Dunston took off for winter ball in Venezuela with Chicago coach Ruben Amaro, the former Phillie shortstop, but his season was cut short in December when he got hit by a pitch in the groin. As Dunston convalesced, Bowa stroked balls off the tee until spring training. On the first day, Frey called Bowa into his office and told him he did not know who his shortstop would be. "We have six weeks to decide," said Frey.

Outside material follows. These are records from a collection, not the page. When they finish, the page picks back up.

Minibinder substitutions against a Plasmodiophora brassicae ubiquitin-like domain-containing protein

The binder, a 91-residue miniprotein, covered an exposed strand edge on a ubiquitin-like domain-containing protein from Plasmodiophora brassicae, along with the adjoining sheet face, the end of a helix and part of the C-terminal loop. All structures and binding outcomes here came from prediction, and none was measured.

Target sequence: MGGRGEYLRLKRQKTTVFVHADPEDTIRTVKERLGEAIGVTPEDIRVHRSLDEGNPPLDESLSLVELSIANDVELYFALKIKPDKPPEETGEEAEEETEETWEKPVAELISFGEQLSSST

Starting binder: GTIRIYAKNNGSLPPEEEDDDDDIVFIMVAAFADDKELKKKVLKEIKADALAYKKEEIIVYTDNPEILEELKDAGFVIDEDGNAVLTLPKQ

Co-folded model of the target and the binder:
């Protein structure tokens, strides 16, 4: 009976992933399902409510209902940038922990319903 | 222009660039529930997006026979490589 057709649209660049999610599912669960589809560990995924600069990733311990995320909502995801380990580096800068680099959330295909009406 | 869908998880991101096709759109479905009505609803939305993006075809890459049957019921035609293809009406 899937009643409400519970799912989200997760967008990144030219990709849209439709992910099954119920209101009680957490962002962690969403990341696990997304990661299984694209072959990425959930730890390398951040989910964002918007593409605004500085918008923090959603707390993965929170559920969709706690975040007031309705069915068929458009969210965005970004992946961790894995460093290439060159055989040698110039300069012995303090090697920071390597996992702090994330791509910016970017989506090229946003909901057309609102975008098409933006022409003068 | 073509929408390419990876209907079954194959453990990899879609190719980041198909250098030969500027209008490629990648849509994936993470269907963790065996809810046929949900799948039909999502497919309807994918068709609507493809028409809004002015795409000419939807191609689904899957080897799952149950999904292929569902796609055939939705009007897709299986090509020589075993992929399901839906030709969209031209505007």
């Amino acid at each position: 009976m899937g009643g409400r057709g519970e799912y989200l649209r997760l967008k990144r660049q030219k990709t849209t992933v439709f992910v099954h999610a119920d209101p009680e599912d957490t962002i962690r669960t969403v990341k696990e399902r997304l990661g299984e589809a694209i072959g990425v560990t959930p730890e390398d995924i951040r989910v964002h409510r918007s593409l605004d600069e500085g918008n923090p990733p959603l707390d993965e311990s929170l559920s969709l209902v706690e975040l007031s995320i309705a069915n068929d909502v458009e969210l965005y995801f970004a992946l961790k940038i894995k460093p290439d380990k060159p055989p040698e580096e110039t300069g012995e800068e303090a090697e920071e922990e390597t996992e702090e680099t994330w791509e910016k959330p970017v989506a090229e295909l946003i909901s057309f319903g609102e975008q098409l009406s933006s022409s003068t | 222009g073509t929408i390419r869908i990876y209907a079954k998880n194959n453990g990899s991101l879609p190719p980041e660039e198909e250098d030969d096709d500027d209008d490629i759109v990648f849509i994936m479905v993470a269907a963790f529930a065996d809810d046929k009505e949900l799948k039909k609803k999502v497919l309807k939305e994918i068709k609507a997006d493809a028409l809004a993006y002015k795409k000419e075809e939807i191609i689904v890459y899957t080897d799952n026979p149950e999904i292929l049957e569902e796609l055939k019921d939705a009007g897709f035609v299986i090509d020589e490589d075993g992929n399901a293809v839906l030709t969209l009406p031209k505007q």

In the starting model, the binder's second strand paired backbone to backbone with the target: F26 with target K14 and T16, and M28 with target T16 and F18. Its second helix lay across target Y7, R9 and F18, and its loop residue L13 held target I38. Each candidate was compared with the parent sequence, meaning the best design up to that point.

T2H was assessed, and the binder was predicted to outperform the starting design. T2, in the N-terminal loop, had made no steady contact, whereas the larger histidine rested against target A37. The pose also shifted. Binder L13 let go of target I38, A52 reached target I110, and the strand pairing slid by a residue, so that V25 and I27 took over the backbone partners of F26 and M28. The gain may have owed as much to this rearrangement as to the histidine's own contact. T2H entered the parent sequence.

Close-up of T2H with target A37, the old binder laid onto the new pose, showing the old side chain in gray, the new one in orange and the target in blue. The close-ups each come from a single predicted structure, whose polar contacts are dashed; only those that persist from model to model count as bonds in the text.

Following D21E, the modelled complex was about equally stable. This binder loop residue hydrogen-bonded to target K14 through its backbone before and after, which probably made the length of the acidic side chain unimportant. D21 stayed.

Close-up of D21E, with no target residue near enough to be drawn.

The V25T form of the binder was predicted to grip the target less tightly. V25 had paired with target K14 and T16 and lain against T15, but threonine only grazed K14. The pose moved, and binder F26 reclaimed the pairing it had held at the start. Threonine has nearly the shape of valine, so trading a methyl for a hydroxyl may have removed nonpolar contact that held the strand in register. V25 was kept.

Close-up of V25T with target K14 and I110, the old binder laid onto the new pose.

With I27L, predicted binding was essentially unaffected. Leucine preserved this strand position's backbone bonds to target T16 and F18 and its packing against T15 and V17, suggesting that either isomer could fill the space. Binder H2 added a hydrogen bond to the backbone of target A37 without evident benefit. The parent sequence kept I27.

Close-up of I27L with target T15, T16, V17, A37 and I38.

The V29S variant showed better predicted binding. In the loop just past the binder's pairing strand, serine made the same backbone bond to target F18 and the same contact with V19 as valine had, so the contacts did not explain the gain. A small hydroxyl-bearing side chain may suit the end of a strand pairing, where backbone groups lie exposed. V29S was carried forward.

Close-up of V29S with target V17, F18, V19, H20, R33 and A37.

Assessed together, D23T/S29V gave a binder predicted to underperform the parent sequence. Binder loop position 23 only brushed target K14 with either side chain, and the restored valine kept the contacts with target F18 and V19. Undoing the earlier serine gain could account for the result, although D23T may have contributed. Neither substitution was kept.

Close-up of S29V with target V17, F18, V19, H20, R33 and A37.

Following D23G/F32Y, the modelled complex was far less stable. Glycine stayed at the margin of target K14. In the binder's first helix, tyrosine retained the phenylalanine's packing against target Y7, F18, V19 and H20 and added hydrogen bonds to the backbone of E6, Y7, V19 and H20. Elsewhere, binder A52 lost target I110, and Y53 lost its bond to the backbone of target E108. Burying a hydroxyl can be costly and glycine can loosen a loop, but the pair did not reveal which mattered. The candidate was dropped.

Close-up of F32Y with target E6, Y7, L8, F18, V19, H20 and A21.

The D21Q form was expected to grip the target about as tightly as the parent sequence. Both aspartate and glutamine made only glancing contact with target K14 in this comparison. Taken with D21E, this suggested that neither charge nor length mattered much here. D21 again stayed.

"I have one bad year, the team wins its division, and everyone wants to get me out," Bowa says. "I don't understand that. I had one off year. No excuses. But I did what I was supposed to do defensively and we won. I don't think, as a player with 15 years in the big leagues, that I should go down to April 4th on a string. I've never been treated like this."
Green and Frey must decide which way they want to go—with a gifted, un-proven youth, a raw talent with little past and all future, or with the skilled, polished veteran, all past with little future. When Bowa came up, the Phillies were rebuilding and he was flat given the job with a license to lose ball games. Such is not the case in Chicago.

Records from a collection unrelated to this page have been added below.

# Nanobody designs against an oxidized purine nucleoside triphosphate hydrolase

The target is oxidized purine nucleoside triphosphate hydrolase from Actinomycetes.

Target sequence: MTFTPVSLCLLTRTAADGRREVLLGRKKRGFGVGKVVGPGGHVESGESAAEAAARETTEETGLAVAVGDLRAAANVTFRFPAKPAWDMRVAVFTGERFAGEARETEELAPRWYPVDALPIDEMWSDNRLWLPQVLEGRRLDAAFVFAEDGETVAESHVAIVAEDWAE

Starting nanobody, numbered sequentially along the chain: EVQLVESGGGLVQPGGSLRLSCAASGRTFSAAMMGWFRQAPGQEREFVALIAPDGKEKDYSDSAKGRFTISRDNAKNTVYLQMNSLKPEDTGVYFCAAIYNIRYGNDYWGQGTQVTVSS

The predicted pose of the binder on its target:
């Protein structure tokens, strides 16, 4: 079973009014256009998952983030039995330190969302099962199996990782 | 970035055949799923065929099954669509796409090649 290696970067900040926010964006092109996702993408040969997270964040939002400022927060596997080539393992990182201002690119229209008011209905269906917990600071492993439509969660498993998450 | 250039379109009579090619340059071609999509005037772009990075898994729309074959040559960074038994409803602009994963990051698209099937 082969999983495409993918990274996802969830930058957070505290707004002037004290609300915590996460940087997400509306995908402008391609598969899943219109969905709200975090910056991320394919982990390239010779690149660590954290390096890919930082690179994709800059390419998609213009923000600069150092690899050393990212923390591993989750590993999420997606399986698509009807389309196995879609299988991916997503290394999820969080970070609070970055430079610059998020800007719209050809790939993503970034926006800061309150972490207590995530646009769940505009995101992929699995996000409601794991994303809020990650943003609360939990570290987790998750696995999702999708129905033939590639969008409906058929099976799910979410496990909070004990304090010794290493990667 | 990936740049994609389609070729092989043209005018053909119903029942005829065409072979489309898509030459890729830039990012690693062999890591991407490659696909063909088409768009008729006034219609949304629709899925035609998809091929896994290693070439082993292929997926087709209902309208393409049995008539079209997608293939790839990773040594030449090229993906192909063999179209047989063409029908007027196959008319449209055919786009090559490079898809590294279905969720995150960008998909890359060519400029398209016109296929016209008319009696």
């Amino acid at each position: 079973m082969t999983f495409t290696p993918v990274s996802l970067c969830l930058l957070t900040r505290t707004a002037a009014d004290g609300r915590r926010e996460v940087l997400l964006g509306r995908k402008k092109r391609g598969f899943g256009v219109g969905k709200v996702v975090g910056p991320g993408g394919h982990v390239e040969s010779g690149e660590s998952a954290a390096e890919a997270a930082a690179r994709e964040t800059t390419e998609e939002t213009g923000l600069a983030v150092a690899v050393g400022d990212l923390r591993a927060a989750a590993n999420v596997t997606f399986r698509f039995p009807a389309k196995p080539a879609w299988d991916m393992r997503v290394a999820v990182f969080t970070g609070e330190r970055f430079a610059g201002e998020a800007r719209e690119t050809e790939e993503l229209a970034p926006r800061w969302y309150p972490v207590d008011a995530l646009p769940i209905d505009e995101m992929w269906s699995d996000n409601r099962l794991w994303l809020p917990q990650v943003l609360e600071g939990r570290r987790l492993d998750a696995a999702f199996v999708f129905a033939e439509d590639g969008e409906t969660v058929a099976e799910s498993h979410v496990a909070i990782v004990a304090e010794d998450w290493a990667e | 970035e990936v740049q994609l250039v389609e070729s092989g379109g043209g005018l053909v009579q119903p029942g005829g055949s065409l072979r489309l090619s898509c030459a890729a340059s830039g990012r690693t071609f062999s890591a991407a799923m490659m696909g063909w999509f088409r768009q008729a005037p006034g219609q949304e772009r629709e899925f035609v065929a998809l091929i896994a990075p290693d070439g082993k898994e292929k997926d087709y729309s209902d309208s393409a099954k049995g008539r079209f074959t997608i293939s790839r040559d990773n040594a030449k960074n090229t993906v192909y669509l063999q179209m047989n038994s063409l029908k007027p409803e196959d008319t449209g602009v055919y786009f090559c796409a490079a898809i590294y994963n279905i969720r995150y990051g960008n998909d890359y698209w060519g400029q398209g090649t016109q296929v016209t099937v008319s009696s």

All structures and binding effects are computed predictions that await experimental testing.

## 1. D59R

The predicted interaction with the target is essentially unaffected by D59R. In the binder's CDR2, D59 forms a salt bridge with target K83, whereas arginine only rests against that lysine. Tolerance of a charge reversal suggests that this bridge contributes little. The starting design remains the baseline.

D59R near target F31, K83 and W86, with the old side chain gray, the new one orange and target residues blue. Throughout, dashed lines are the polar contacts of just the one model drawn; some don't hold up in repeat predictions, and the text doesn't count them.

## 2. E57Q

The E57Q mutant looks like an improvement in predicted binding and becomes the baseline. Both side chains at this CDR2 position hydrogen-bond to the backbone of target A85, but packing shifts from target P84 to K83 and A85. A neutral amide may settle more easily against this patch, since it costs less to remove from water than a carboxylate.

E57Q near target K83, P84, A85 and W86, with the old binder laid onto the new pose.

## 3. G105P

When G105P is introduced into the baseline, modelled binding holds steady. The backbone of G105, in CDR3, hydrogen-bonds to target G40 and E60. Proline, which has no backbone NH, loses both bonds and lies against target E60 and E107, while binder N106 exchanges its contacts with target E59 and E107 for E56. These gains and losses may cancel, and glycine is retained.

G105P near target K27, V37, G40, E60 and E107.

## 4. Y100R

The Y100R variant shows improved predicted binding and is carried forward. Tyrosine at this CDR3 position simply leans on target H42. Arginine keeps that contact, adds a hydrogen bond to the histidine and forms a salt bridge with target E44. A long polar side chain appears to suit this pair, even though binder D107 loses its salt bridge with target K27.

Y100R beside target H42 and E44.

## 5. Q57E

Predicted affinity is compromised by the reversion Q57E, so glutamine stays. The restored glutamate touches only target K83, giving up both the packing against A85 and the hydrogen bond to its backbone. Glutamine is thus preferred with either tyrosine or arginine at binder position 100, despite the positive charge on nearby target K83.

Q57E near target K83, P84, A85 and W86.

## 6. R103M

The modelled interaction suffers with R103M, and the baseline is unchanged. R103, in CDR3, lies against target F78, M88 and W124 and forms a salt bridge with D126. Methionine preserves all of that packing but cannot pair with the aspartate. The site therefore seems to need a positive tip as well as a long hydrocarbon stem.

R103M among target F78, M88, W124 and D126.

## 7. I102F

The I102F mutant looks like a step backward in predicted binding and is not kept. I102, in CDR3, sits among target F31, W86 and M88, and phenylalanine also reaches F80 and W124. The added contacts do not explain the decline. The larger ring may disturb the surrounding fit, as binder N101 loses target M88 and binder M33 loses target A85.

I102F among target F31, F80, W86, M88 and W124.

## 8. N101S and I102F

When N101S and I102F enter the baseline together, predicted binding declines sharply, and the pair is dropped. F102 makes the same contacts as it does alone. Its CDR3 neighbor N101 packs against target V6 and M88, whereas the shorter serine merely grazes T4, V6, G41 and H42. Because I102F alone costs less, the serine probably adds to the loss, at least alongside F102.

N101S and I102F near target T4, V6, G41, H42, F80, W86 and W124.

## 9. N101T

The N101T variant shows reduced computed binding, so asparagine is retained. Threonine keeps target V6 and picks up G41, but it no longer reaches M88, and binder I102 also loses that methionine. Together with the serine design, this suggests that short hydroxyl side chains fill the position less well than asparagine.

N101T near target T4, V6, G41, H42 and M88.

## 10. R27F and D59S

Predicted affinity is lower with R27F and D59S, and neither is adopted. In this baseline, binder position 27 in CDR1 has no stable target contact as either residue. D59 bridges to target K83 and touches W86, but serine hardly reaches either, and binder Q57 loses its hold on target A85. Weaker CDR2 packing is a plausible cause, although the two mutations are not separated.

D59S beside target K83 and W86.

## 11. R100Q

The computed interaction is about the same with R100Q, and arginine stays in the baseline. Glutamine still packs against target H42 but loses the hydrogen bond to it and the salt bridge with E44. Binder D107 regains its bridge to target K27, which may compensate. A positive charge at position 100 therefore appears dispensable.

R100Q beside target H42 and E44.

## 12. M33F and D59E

"We're not in the character-building stage," says Green. "This is a good baseball team. You can't afford a high-error guy in a key position."

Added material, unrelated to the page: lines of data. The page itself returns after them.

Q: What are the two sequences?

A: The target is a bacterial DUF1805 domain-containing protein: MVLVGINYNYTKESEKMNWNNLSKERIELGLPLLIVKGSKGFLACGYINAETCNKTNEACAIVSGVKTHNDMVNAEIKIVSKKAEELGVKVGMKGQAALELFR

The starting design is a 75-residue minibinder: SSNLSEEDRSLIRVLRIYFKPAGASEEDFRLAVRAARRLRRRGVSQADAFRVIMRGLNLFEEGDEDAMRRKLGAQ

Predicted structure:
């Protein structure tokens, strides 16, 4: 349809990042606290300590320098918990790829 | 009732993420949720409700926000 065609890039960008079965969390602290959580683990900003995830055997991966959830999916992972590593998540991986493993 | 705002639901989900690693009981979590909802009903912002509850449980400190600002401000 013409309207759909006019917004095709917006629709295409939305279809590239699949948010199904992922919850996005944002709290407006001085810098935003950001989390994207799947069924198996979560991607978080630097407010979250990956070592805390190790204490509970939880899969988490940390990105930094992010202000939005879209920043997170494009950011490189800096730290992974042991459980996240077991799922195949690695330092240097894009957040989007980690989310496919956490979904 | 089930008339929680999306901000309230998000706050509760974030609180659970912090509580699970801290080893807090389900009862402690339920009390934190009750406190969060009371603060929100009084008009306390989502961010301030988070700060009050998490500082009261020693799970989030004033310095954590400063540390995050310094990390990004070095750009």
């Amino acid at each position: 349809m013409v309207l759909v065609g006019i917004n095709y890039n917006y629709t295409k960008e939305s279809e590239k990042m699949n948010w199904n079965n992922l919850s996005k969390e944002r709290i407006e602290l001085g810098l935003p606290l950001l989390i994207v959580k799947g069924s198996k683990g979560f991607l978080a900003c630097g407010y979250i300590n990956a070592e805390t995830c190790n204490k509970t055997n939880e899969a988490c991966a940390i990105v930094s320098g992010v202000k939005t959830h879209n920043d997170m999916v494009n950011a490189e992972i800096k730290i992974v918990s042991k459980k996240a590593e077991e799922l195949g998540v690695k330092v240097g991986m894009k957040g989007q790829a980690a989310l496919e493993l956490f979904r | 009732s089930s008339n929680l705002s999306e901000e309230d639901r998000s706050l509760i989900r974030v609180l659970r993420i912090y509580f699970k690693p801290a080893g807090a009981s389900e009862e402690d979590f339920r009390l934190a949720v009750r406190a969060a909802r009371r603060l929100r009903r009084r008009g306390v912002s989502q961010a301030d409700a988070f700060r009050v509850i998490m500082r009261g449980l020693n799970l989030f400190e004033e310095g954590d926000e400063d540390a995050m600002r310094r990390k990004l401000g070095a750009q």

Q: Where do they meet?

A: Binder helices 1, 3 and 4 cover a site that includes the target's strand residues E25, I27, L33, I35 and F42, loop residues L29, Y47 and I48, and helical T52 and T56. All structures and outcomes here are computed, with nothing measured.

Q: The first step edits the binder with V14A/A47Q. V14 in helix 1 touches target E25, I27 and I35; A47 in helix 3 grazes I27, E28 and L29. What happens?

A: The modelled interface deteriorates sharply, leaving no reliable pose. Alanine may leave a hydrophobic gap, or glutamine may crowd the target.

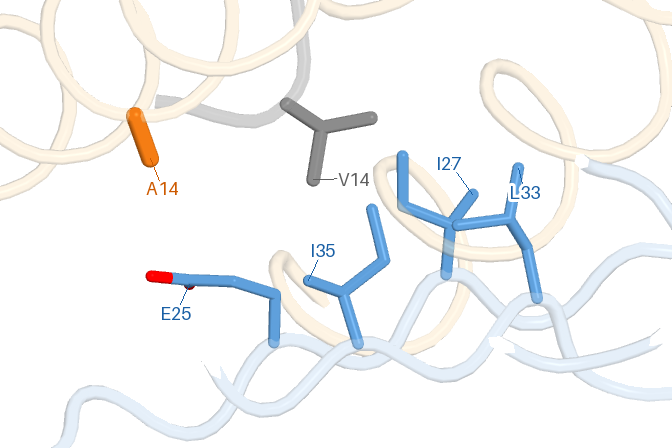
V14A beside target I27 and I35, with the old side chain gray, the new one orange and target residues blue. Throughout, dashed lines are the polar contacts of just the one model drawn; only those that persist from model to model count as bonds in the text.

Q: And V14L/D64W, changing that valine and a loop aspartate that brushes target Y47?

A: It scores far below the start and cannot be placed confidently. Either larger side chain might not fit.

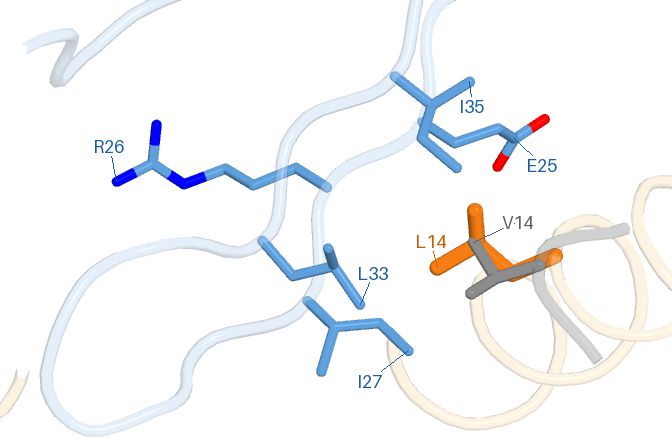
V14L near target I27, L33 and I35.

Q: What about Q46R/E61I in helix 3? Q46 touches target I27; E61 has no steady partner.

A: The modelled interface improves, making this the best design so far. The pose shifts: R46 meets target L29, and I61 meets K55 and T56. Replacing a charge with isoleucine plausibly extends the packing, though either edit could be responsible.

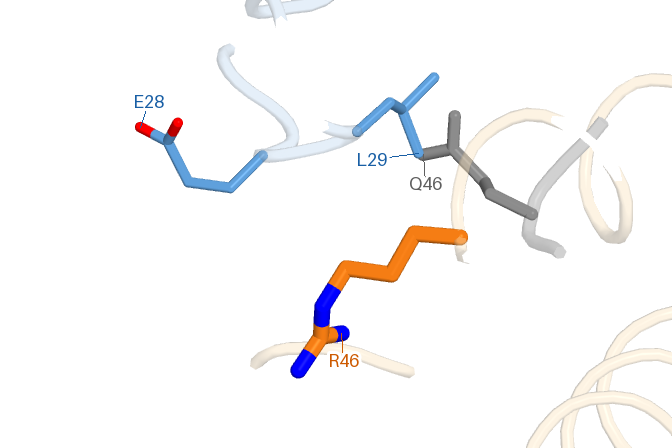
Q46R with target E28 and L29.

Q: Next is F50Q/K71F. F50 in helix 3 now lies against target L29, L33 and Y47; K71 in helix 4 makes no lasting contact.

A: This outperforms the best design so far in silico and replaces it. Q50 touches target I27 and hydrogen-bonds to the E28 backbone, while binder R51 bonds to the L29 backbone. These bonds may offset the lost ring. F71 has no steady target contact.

The Cubs particularly need a gifted hand at short, Green says, because their pitchers are not a strikeout staff, relying more on finesse than heat. That means lots of ground balls. "Consequently," says Green, "we have to catch the ball. If Shawon Dunston proves he's ready to do that and play major league shortstop on an everyday basis, we'll probably go with him at short. We don't know."
For Dunston, the spring of 1985 may be too soon. He still charges those easy grounders and muffs more than his share.
The day after he took batting practice with Frey, coach Don Zimmer hit bouncers to him at short. "Can you make ten plays in a row for me?" Zimmer asked him. Dunston set himself. He bobbled the second grounder—"Ohhh," Zimmer scolded—and misplayed the fourth.
"You have to start over again," Zimmer said.
Over he started. Zimmer hit him several easy one-bouncers, which Dunston swept up and threw to first, and of each Zimmer said, "Another cookie." After Dunston fielded eight balls errorlessly, the coach cautioned him, "Make a play on this one." Zimmer rapped it deep into the hole. Dunston raced to his right, snagged the ball backhand, leaped in the air, spinning, and rifled a peg to first base. Lovely it was.
Zimmer called out, "That was a big league play!"